The show was reviewed as having Rishi's "signature blend of commentary on politics and current affairs (in Singapore)", albeit with a light and comedic touch. He discussed current racial microaggressions against Singaporean minorities while providing a platform for opening acts to showcase their comic skills and express their perspectives on being from minority groups in Singapore.

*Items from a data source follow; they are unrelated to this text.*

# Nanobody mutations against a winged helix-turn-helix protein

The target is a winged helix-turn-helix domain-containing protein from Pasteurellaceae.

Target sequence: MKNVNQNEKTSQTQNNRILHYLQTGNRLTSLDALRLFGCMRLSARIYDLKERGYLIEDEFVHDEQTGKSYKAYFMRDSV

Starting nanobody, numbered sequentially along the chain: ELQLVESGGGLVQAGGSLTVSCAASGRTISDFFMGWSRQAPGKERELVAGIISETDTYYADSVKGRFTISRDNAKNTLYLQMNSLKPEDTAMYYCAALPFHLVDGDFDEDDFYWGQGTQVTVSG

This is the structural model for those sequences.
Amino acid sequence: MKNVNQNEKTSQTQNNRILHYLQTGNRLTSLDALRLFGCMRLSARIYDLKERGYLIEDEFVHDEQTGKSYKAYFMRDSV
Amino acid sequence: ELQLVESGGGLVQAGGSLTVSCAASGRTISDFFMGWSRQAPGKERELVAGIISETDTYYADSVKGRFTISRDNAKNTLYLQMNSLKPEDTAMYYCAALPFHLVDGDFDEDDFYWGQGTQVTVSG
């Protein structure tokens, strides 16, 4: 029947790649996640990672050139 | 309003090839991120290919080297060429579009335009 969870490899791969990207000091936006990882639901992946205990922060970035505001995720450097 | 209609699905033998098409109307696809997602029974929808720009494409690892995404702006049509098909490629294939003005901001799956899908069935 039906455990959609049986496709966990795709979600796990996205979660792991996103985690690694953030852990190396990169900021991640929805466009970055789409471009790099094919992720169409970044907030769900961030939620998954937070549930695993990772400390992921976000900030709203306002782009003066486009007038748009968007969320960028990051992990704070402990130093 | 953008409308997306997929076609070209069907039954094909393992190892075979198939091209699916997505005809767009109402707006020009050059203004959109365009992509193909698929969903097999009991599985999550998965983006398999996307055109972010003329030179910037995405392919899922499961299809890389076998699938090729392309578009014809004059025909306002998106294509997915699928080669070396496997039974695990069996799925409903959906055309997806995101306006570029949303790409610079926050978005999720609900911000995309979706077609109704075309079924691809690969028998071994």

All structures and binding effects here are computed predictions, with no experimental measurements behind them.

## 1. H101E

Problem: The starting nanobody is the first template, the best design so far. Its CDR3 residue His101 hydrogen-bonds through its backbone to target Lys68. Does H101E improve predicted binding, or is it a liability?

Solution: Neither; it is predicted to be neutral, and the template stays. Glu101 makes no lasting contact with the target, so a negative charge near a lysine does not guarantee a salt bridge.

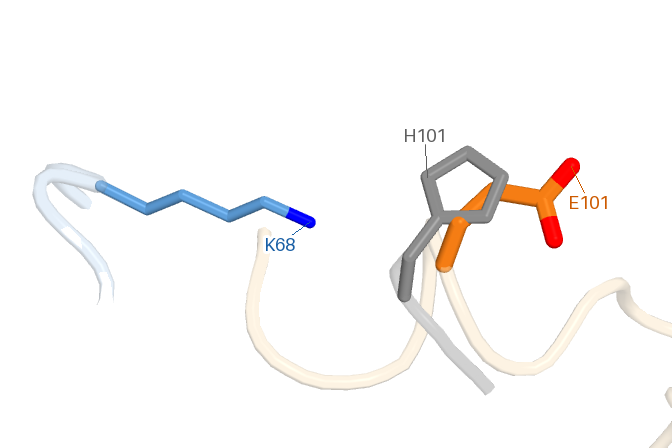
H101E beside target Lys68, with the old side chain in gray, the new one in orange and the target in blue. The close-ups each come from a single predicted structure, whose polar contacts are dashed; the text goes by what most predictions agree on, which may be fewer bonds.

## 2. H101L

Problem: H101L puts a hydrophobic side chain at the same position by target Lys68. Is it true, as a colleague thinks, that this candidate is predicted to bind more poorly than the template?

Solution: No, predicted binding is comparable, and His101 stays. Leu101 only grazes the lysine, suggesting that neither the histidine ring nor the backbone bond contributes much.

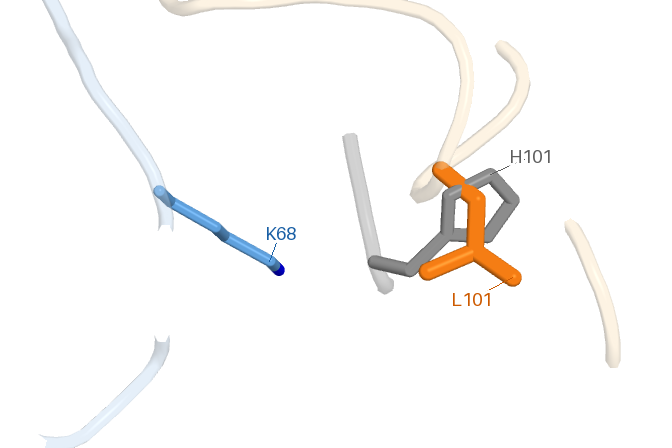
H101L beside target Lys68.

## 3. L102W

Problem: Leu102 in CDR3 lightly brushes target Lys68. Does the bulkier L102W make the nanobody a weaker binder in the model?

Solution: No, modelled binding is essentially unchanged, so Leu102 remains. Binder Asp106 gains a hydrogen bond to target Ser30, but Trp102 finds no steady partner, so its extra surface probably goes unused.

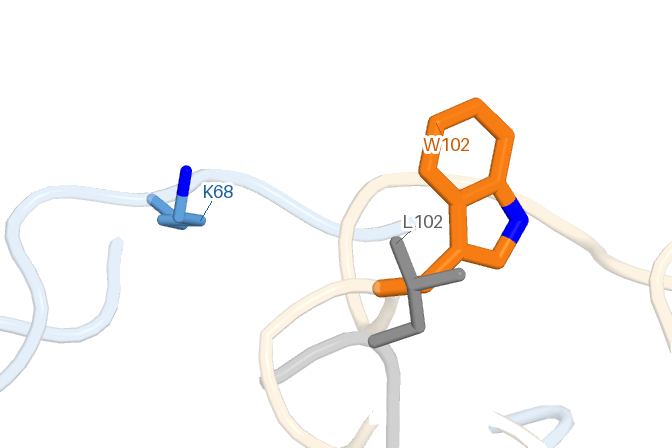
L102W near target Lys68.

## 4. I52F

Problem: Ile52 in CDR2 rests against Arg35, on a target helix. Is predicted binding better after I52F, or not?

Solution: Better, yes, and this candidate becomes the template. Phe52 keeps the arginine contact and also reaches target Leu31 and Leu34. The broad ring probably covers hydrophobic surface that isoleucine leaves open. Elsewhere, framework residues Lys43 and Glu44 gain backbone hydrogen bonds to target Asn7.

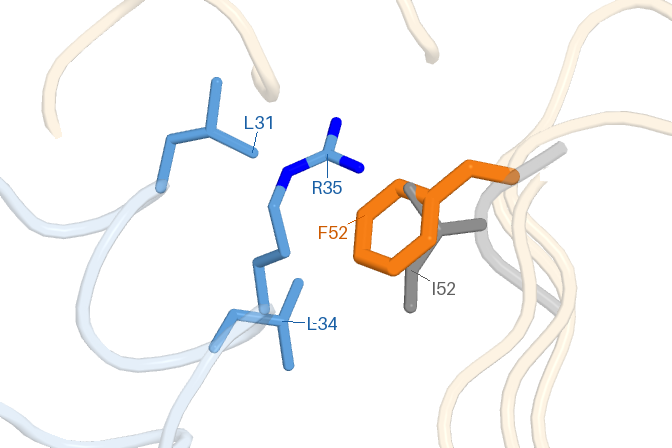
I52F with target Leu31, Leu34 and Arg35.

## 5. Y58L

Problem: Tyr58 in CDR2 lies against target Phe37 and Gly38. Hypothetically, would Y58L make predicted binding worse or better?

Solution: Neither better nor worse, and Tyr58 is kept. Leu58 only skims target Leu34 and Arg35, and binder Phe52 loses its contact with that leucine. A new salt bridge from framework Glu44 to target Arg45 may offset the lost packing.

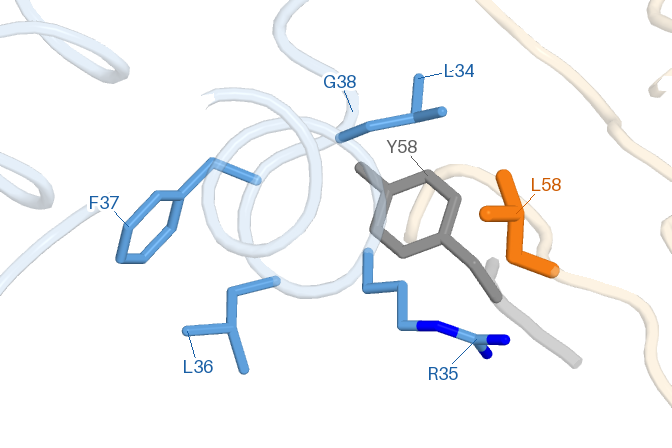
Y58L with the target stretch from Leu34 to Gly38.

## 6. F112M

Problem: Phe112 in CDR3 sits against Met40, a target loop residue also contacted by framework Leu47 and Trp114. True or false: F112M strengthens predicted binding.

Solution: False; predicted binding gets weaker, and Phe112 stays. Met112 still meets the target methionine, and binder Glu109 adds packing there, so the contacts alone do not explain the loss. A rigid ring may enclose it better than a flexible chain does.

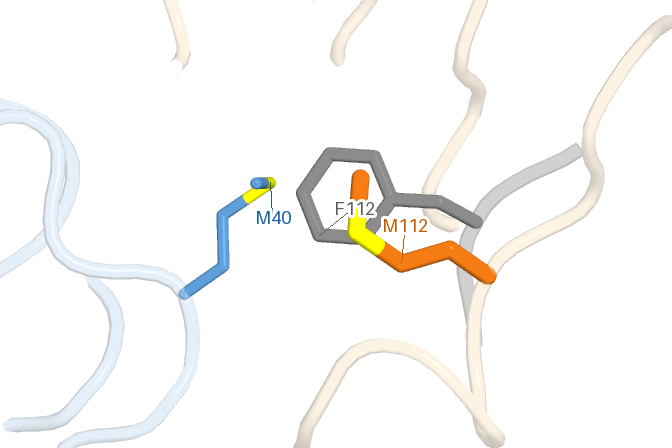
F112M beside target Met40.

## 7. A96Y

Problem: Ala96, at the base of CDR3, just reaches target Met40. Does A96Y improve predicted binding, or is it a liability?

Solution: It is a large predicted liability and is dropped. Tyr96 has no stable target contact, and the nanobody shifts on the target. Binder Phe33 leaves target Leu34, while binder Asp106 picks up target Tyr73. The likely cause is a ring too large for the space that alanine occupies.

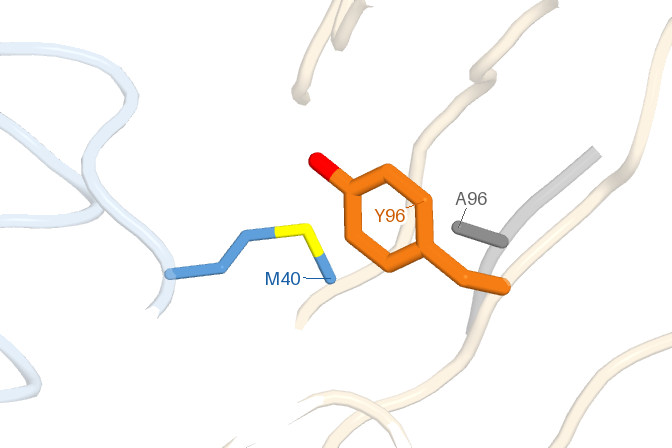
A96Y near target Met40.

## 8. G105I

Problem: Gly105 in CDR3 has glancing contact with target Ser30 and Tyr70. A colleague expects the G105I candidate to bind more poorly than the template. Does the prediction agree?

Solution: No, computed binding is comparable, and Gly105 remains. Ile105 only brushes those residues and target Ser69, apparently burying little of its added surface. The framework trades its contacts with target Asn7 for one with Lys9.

==== President Star Charity (2023) ====
In October 2023, Rishi co-hosted Mediacorp's annual flagship event, the President's Star Charity (PSC), alongside Singaporean journalist and broadcaster, Diana Ser. The fundraiser, with the theme 'Respect for all,' garnered over S$11 million in donations and featured local and international artiste performances. Newly-elected President Tharman Shanmugaratnam and his wife, Jane Ittogi, served as guests of honour for the event.

== Personal life ==
Rishi has a close relationship with his father, Parkash "Jimmy" Budhrani, who was also the subject of inspiration for his 2022 comedy special, "Can I Make You A Suit, Mate?". The mention of suits is based on his father's real-life work as a tailor boutique owner in Singapore. Rishi routinely appears in comedy shows and hosting gigs wearing tailored suits from his father's boutique.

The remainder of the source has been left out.